Verify the story is honest (no cherry-picking, balanced framing), clear (insight obvious in 5 seconds), and complete (sources cited, limitations noted). Use `design-evaluation-audit` for systematic evaluation and `cognitive-fallacies-guard` for integrity verification.

---

## Path Selection Menu

### Path 1: Build Narrative Structure

**Choose this when:** Starting a data story and need to define the narrative arc and opening strategy.

**→ [Go to Narrative Techniques](resources/narrative-techniques.md) — Sections 1-2**

---

### Path 2: Master Annotation

**Choose this when:** Adding annotations to guide interpretation of existing charts and visualizations.

**→ [Go to Narrative Techniques](resources/narrative-techniques.md) — Section 3**

---

### Path 3: Design Scrollytelling

**Choose this when:** Building web-based progressive revelation experiences.

**→ [Go to Narrative Techniques](resources/narrative-techniques.md) — Section 4**

---

### Path 4: Apply Framing & Metaphors

**Choose this when:** Providing context, baselines, comparisons, and visual metaphors.
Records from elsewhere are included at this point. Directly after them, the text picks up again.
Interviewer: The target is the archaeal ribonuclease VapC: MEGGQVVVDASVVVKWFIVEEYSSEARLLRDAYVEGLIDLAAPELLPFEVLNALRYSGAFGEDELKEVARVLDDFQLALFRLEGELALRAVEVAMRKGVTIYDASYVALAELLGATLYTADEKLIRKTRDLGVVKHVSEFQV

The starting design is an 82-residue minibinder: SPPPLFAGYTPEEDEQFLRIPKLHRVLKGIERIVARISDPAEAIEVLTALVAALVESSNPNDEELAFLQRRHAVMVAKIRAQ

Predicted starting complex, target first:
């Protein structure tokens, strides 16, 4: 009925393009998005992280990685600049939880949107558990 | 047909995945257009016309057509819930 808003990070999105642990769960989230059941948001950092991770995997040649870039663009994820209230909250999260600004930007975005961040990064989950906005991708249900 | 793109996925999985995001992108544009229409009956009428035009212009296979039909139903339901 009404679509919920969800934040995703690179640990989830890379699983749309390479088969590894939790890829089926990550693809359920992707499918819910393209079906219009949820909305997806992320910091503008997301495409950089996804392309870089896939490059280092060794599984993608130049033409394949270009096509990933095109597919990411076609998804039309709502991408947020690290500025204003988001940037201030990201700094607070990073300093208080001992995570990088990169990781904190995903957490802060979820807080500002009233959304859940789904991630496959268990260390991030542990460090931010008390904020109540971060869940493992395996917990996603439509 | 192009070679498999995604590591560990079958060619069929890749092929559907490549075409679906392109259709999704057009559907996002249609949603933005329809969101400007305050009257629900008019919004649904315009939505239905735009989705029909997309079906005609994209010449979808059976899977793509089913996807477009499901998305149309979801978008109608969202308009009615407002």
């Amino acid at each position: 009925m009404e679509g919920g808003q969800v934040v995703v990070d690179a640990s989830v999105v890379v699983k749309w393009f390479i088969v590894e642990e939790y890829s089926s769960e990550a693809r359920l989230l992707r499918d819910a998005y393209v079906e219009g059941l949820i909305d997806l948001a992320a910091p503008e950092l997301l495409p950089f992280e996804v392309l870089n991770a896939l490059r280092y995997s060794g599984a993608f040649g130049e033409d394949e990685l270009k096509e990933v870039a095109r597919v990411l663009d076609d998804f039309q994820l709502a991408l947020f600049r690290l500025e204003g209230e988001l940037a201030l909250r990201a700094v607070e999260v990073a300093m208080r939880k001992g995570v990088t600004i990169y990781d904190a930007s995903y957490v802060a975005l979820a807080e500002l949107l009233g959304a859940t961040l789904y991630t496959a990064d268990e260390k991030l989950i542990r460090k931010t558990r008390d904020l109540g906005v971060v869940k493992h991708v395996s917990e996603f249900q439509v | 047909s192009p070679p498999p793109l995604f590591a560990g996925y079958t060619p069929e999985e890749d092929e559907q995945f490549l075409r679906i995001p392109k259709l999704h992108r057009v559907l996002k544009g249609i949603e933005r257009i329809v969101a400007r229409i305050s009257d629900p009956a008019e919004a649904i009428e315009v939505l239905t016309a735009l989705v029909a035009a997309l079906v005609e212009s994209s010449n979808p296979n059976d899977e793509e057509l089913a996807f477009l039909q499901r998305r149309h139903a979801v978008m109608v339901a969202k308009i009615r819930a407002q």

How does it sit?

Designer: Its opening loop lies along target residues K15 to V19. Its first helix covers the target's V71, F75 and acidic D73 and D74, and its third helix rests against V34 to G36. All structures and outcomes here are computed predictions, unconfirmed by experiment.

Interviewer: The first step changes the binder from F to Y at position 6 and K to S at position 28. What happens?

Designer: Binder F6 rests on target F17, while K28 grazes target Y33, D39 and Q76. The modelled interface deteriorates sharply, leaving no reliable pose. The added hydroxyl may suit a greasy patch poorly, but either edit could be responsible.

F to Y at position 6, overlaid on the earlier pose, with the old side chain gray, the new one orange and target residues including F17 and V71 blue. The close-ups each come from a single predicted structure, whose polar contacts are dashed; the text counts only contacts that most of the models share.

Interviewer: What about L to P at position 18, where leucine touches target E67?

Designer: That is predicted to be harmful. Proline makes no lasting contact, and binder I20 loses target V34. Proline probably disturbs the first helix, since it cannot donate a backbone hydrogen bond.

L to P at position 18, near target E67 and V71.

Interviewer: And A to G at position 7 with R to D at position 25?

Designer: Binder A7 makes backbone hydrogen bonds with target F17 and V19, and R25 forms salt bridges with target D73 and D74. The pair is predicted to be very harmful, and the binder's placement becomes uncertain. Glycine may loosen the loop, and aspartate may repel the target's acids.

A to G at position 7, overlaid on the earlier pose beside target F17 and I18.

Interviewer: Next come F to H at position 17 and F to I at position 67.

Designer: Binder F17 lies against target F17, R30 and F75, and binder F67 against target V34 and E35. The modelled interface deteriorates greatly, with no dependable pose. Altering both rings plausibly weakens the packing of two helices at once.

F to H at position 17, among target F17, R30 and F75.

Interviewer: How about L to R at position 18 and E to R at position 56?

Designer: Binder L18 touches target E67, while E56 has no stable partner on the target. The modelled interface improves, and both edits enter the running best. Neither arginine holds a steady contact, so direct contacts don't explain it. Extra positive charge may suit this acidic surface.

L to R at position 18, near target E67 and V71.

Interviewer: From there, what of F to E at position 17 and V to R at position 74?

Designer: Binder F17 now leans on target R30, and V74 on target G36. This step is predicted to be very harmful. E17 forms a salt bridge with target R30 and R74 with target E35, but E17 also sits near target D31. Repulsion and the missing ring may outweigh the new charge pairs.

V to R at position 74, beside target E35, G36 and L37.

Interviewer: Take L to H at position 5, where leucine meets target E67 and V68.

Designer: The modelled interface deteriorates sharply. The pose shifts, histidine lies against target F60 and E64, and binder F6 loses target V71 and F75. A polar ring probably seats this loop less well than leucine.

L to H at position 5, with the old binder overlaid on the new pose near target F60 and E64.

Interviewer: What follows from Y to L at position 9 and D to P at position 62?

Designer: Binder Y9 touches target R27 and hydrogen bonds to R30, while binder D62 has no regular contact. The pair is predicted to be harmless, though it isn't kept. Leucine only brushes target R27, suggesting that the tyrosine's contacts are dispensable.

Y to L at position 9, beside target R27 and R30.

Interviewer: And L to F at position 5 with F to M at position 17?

**→ [Go to Narrative Techniques](resources/narrative-techniques.md) — Sections 5-6**

---

## Quick Reference

### 5 Storytelling Principles

1. **Lead with insight, not topic** — Title: "Remote workers report 23% higher satisfaction" not "Remote work survey results"
2. **Annotate the insight** — Don't make readers discover it; point it out with callouts
3. **Provide context** — Baselines, historical comparisons, denominators for every percentage
4. **One change at a time** — Scrollytelling: highlight OR annotate, not both simultaneously
5. **Be honest** — Show full data, acknowledge limitations, avoid cherry-picking

---

## Guardrails

**This skill does NOT:** Implement code, evaluate general usability, teach cognitive theory, or check for misleading patterns.

**This skill DOES:** Provide narrative structure, annotation techniques, scrollytelling patterns, framing guidance, story templates, and quality checklists for data storytelling.